Pride, greed, lust, envy, gluttony, wrath, and sloth have each been the force behind some of the most iconic images in art history. The Seven Deadly Sins provide an exhaustive guide to humanity’s worst tendencies, which artists have taken and run with throughout history. While its delivery is often inherently moralistic and religious, even contemporary work treads a similar path.

Tracey Emin’s My Bed might not have the Biblical context of Adam and Eve (Original Sin) by Lucas Cranach, the Elder, but it’s one of the most striking comments on sloth and gluttony in Western art and speaks to the longevity of the concept that has long been an obsession for artists and audiences alike.

It’s easy to see why it’s an intriguing subject for creatives.
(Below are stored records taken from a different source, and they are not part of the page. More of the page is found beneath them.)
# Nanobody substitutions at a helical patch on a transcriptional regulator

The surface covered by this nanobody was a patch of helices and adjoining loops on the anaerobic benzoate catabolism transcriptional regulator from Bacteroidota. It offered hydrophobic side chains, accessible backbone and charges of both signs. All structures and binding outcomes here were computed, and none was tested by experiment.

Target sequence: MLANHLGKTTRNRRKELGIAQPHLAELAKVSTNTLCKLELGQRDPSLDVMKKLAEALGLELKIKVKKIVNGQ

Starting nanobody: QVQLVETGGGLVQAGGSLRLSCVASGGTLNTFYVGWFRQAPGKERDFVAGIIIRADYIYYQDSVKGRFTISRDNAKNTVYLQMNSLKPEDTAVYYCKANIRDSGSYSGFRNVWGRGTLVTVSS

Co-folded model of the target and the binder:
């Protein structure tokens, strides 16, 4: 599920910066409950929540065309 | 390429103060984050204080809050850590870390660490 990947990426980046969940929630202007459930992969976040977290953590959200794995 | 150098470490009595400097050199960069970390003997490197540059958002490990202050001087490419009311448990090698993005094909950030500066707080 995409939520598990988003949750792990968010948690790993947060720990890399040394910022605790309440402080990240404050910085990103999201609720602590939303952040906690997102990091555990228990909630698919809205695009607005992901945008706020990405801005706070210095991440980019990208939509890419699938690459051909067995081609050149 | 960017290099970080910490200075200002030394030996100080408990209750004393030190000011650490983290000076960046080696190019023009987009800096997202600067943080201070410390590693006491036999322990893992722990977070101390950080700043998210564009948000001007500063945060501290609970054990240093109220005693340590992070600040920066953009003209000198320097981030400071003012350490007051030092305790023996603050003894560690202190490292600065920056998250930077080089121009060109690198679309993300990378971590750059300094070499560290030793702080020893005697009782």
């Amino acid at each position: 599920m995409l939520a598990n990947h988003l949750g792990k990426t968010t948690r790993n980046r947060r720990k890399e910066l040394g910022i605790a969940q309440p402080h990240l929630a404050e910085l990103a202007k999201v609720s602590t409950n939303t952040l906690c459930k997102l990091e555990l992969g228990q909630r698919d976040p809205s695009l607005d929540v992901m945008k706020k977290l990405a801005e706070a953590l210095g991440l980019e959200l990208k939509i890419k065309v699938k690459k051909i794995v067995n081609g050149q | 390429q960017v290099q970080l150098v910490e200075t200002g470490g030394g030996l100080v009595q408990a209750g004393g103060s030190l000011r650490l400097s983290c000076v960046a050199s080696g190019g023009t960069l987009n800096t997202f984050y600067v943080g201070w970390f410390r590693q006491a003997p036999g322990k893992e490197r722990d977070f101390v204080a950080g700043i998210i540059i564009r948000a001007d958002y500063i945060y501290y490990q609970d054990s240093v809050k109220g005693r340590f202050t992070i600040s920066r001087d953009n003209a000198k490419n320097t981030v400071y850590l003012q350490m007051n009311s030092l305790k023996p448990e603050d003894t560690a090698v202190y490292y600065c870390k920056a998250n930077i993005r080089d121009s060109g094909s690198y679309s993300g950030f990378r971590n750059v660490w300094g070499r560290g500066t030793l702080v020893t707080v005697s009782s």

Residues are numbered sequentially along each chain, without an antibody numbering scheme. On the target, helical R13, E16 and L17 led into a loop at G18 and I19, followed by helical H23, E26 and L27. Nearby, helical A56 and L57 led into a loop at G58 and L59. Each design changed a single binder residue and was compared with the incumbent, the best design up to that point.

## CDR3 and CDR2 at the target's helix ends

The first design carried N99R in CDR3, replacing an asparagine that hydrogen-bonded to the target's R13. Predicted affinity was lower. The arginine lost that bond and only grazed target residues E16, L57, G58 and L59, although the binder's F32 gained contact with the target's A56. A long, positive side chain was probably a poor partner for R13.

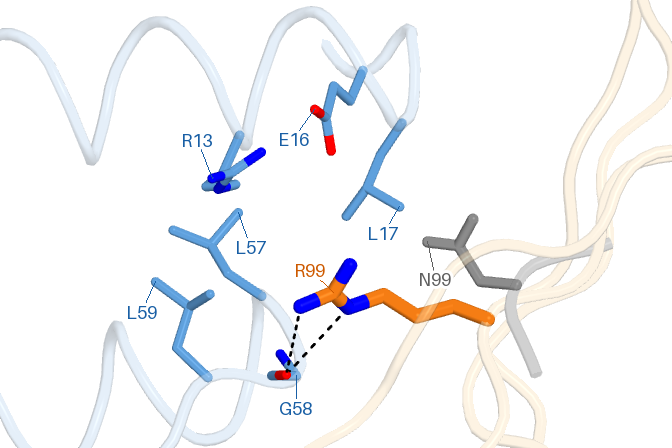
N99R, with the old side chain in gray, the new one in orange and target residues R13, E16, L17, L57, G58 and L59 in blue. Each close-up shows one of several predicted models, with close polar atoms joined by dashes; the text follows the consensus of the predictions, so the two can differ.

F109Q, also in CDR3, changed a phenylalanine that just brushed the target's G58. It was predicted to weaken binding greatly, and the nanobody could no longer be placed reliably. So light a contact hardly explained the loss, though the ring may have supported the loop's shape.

Even beyond the Renaissance artworks more closely associated with religious sin, if you look at some of the most significant cultural offerings of recent times, whether it be Succession or blockbusters like Oppenheimer, they each grapple with sin to some degree. Their broad strokes depict the human condition – the need to acquire and dominate.

Somewhere amongst the tangle of emotions that all kinds of art can deliver will nearly always be one of the seven, with the latest choice depictions being greed and pride. As narratives about late-stage capitalism increasingly seep into art, visual ideas that stemmed from the initial concept of greed as a sin have adapted with time, allowing artists the platform to explore colonialism, racism and belonging.

James Boyce argued in The Guardian that the original sin “led to a Western obsession with self-help”, but if we look at modern depictions of sin in art, an alternative way of looking at it is that we’re just revelling in the debauchery. Particularly after the pandemic, audiences wanted their senses shaken alive again. Art shows soon became immersive exhibitions, getting bigger and involving dance and music. Maybe that in itself is a testament to the temptation of greed to want bigger and better things to absorb.

The self-help angle is clearly evident in more religious work, which aims to push the viewers towards moral judgments of the scenes in a painting, and also themselves, as in works like Hieronymous Bosch’s The Seven Deadly Sins and Augustus Leopold Egg’s Past and Present, No. 1. But the subversive reframing of that holiness, like Joyce Lee’s Prayer series, toys with the idea of sin in a way that isn’t centred on punishment, and is free of Biblical guilt.

We’ve warmed to the idea of the forbidden so much that thousands routinely pack out an entire museum dedicated to banned artworks. In an era bogged down in debates on free expression, our relationship to sin in art has changed and, if anything, has given it a more enthusiastic platform than its hyper-religious beginnings intended.